Exercise
Copy verbatim the block of lines in the entries below whose first line contains "The starting binder" and whose last line contains "Structure prediction before". Leave out all other lines.
Start of Source material
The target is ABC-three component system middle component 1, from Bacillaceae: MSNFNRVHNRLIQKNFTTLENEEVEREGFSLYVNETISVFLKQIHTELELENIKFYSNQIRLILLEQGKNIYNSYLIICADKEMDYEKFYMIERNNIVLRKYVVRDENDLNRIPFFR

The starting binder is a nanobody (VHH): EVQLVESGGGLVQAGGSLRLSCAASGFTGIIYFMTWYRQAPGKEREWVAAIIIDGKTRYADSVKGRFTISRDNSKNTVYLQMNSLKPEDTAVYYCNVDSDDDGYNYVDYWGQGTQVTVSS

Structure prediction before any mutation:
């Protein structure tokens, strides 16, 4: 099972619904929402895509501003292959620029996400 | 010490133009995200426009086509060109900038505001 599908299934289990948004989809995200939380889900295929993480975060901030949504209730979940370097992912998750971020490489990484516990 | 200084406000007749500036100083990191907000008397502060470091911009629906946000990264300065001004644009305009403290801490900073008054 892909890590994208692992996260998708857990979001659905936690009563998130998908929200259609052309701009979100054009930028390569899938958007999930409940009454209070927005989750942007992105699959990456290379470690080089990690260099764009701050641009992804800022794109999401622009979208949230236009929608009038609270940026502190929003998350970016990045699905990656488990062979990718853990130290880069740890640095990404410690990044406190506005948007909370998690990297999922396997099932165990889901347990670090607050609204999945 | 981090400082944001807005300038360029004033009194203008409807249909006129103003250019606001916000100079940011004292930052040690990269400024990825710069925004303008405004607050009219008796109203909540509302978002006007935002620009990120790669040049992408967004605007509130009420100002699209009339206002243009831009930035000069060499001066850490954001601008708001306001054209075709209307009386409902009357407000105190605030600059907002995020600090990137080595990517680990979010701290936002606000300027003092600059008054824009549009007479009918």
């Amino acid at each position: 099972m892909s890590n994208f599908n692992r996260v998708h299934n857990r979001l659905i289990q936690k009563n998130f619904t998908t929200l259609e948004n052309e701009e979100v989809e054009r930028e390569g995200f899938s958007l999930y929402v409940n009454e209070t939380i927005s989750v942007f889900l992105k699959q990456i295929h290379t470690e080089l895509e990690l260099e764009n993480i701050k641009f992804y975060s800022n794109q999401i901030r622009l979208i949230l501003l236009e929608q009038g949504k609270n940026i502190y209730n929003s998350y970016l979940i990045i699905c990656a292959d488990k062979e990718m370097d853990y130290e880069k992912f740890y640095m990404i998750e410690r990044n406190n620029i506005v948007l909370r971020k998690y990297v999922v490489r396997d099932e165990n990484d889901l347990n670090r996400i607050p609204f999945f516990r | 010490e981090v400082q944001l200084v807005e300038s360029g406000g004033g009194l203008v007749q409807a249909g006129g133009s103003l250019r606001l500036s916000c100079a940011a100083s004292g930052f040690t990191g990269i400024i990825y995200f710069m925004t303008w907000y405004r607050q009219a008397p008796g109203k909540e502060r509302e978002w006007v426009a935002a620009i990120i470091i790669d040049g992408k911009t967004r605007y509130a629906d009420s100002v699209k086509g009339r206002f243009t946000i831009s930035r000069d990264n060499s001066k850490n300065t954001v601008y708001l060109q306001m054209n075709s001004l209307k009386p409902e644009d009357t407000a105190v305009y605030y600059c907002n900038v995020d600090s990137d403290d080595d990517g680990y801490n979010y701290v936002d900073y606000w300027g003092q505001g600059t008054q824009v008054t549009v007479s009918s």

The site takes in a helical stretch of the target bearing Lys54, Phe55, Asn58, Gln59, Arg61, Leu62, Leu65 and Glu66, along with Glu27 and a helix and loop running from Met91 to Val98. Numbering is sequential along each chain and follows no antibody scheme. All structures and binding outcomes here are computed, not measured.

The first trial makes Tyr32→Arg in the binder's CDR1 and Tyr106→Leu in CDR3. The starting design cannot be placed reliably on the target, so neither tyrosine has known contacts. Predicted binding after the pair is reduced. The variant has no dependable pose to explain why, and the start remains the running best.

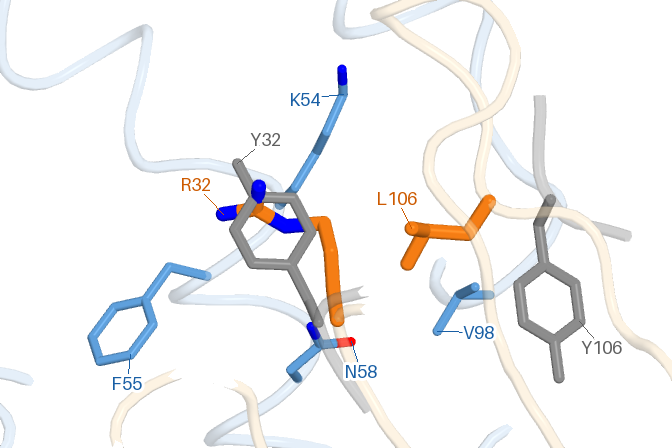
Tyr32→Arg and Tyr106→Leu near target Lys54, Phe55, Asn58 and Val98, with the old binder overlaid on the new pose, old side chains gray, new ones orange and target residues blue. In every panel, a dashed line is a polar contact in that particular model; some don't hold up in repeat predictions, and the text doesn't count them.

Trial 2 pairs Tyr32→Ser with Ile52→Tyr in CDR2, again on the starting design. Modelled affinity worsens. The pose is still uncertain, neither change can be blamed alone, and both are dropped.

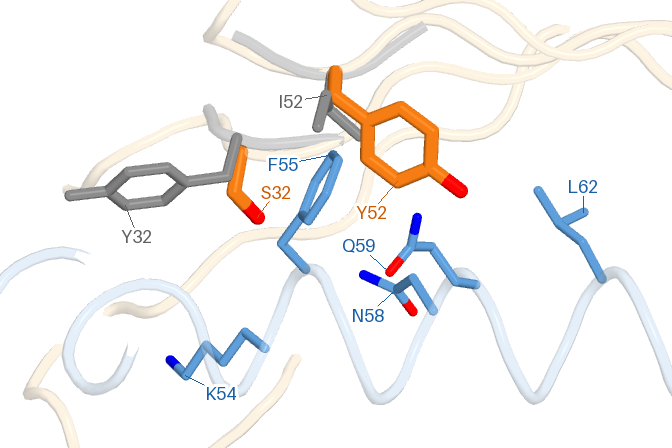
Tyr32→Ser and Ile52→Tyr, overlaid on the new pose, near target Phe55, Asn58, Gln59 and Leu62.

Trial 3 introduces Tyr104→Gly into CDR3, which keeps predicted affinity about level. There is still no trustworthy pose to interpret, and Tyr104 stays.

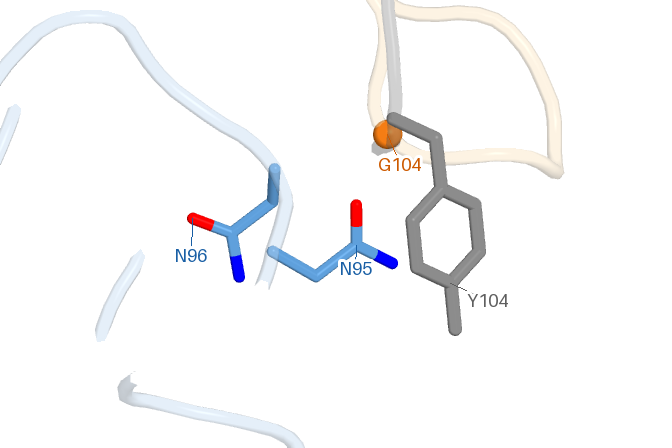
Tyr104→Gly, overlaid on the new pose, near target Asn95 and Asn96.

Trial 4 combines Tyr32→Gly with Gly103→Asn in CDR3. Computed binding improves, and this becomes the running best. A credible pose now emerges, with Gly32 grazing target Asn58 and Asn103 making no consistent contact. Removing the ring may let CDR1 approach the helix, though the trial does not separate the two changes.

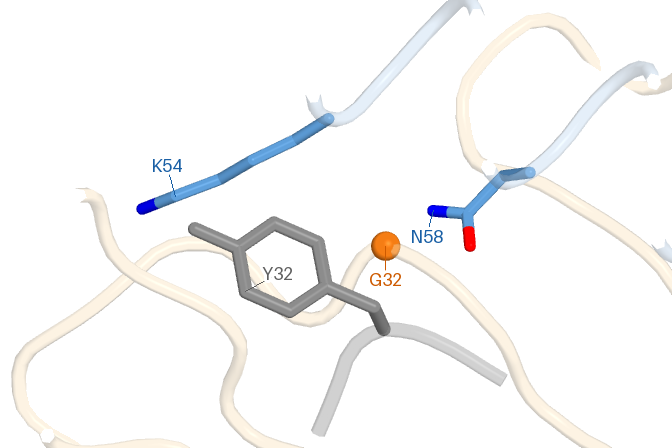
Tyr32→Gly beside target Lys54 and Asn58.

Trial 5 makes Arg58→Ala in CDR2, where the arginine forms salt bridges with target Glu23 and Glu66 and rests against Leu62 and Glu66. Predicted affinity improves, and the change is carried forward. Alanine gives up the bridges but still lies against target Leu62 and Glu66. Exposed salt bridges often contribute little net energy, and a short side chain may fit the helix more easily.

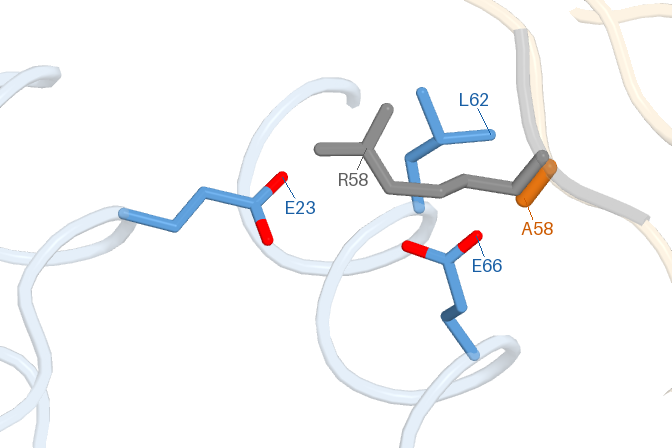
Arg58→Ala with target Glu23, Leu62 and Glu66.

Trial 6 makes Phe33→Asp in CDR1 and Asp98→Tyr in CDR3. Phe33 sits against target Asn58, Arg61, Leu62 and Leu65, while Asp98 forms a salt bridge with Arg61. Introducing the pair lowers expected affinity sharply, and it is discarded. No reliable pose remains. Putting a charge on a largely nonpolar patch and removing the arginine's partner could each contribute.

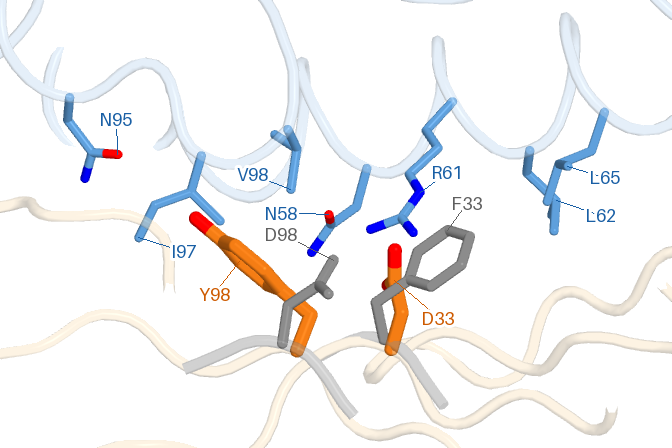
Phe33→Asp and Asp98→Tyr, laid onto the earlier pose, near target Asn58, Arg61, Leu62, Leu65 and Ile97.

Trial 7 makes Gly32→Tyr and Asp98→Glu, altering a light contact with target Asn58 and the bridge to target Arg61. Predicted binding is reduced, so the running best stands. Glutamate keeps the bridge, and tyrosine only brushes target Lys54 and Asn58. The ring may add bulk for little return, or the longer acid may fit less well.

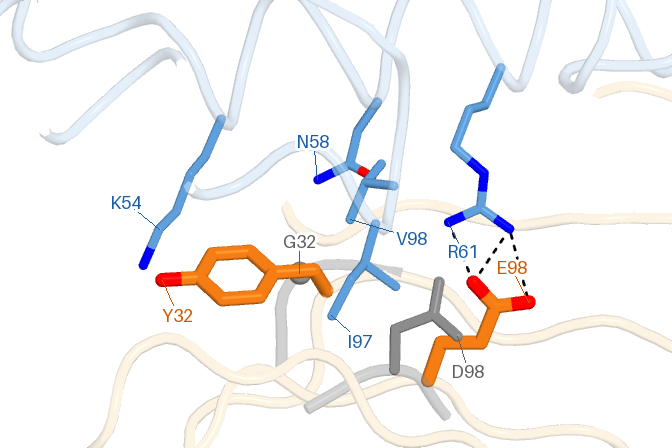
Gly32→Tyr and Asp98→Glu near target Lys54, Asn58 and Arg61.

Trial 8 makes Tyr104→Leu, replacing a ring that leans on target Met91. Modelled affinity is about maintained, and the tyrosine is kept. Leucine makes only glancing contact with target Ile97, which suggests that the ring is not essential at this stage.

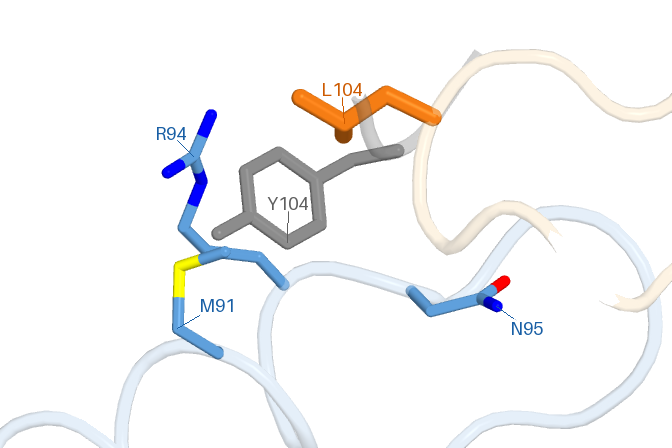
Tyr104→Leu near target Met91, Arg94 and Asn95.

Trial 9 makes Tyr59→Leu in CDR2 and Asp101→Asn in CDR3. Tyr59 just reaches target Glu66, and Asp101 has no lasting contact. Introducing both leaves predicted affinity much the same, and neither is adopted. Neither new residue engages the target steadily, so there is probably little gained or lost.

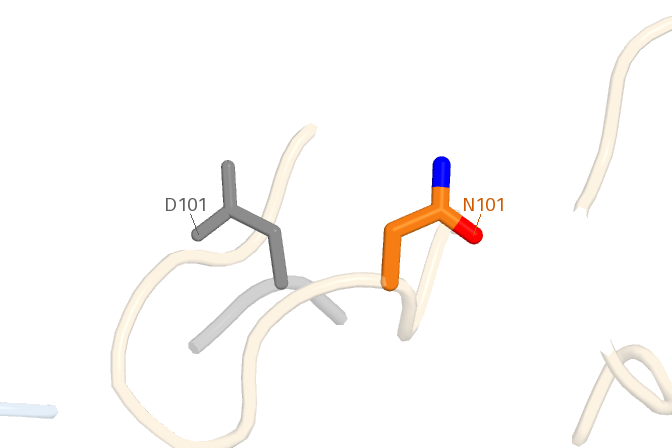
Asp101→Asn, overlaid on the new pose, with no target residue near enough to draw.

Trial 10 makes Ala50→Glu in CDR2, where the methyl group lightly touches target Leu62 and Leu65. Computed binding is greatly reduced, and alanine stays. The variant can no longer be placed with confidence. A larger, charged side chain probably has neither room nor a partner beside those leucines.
End of Source material
Result for this task
The starting binder is a nanobody (VHH): EVQLVESGGGLVQAGGSLRLSCAASGFTGIIYFMTWYRQAPGKEREWVAAIIIDGKTRYADSVKGRFTISRDNSKNTVYLQMNSLKPEDTAVYYCNVDSDDDGYNYVDYWGQGTQVTVSS

Structure prediction before any mutation:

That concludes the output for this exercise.